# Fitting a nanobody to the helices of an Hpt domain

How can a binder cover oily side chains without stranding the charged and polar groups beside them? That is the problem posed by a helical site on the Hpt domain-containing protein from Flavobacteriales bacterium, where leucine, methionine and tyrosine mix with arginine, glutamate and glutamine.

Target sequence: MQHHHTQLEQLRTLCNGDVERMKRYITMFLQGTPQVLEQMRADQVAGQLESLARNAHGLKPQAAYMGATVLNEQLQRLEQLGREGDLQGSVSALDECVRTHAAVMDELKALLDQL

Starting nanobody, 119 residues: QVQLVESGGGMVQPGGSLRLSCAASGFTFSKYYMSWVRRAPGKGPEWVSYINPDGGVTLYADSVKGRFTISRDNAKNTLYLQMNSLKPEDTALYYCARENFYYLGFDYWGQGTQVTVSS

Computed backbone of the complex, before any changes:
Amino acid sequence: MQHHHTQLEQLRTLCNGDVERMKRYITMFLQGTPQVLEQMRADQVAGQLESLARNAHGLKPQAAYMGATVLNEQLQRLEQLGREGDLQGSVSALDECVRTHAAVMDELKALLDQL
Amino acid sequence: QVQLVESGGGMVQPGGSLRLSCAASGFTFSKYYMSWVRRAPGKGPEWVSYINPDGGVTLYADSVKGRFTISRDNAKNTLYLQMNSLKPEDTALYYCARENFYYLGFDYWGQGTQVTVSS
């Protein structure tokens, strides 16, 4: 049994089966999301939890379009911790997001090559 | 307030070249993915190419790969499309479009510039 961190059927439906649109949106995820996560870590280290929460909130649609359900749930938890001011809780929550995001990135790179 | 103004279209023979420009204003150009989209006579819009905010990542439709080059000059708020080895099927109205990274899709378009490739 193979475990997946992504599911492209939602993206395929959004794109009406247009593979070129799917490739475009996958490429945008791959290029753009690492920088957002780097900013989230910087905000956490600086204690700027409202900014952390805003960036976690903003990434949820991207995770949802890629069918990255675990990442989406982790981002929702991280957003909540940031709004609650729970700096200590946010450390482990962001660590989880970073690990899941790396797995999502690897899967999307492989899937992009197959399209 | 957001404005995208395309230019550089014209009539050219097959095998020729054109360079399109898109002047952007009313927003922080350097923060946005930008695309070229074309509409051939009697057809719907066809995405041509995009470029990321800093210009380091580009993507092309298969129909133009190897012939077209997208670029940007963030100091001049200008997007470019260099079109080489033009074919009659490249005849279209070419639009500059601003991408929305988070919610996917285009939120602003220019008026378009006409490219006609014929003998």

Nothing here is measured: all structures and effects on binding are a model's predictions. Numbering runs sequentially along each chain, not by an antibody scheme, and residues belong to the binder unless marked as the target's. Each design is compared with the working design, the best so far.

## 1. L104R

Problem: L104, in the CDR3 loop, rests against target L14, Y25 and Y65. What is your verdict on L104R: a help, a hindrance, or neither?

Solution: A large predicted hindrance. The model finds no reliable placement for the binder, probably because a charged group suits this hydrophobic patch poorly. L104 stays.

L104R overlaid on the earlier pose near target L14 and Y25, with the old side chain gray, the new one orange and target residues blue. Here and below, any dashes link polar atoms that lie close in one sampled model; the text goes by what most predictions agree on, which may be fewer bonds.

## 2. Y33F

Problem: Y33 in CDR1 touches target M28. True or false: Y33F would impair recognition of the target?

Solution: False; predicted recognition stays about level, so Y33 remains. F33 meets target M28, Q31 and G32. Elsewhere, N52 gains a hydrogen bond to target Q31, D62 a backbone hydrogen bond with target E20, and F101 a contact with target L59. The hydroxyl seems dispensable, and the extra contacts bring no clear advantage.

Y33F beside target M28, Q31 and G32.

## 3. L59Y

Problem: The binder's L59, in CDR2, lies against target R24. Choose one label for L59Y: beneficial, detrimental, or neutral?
::::
An exact restatement of all the entries above is needed.

• _Solution for this exercise_:
# Fitting a nanobody to the helices of an Hpt domain

How can a binder cover oily side chains without stranding the charged and polar groups beside them? That is the problem posed by a helical site on the Hpt domain-containing protein from Flavobacteriales bacterium, where leucine, methionine and tyrosine mix with arginine, glutamate and glutamine.

Target sequence: MQHHHTQLEQLRTLCNGDVERMKRYITMFLQGTPQVLEQMRADQVAGQLESLARNAHGLKPQAAYMGATVLNEQLQRLEQLGREGDLQGSVSALDECVRTHAAVMDELKALLDQL

Starting nanobody, 119 residues: QVQLVESGGGMVQPGGSLRLSCAASGFTFSKYYMSWVRRAPGKGPEWVSYINPDGGVTLYADSVKGRFTISRDNAKNTLYLQMNSLKPEDTALYYCARENFYYLGFDYWGQGTQVTVSS

Computed backbone of the complex, before any changes:
Amino acid sequence: MQHHHTQLEQLRTLCNGDVERMKRYITMFLQGTPQVLEQMRADQVAGQLESLARNAHGLKPQAAYMGATVLNEQLQRLEQLGREGDLQGSVSALDECVRTHAAVMDELKALLDQL
Amino acid sequence: QVQLVESGGGMVQPGGSLRLSCAASGFTFSKYYMSWVRRAPGKGPEWVSYINPDGGVTLYADSVKGRFTISRDNAKNTLYLQMNSLKPEDTALYYCARENFYYLGFDYWGQGTQVTVSS
């Protein structure tokens, strides 16, 4: 049994089966999301939890379009911790997001090559 | 307030070249993915190419790969499309479009510039 961190059927439906649109949106995820996560870590280290929460909130649609359900749930938890001011809780929550995001990135790179 | 103004279209023979420009204003150009989209006579819009905010990542439709080059000059708020080895099927109205990274899709378009490739 193979475990997946992504599911492209939602993206395929959004794109009406247009593979070129799917490739475009996958490429945008791959290029753009690492920088957002780097900013989230910087905000956490600086204690700027409202900014952390805003960036976690903003990434949820991207995770949802890629069918990255675990990442989406982790981002929702991280957003909540940031709004609650729970700096200590946010450390482990962001660590989880970073690990899941790396797995999502690897899967999307492989899937992009197959399209 | 957001404005995208395309230019550089014209009539050219097959095998020729054109360079399109898109002047952007009313927003922080350097923060946005930008695309070229074309509409051939009697057809719907066809995405041509995009470029990321800093210009380091580009993507092309298969129909133009190897012939077209997208670029940007963030100091001049200008997007470019260099079109080489033009074919009659490249005849279209070419639009500059601003991408929305988070919610996917285009939120602003220019008026378009006409490219006609014929003998």

Nothing here is measured: all structures and effects on binding are a model's predictions. Numbering runs sequentially along each chain, not by an antibody scheme, and residues belong to the binder unless marked as the target's. Each design is compared with the working design, the best so far.

## 1. L104R

Problem: L104, in the CDR3 loop, rests against target L14, Y25 and Y65. What is your verdict on L104R: a help, a hindrance, or neither?

Solution: A large predicted hindrance. The model finds no reliable placement for the binder, probably because a charged group suits this hydrophobic patch poorly. L104 stays.

L104R overlaid on the earlier pose near target L14 and Y25, with the old side chain gray, the new one orange and target residues blue. Here and below, any dashes link polar atoms that lie close in one sampled model; the text goes by what most predictions agree on, which may be fewer bonds.

## 2. Y33F

Problem: Y33 in CDR1 touches target M28. True or false: Y33F would impair recognition of the target?

Solution: False; predicted recognition stays about level, so Y33 remains. F33 meets target M28, Q31 and G32. Elsewhere, N52 gains a hydrogen bond to target Q31, D62 a backbone hydrogen bond with target E20, and F101 a contact with target L59. The hydroxyl seems dispensable, and the extra contacts bring no clear advantage.

Y33F beside target M28, Q31 and G32.

## 3. L59Y

Problem: The binder's L59, in CDR2, lies against target R24. Choose one label for L59Y: beneficial, detrimental, or neutral?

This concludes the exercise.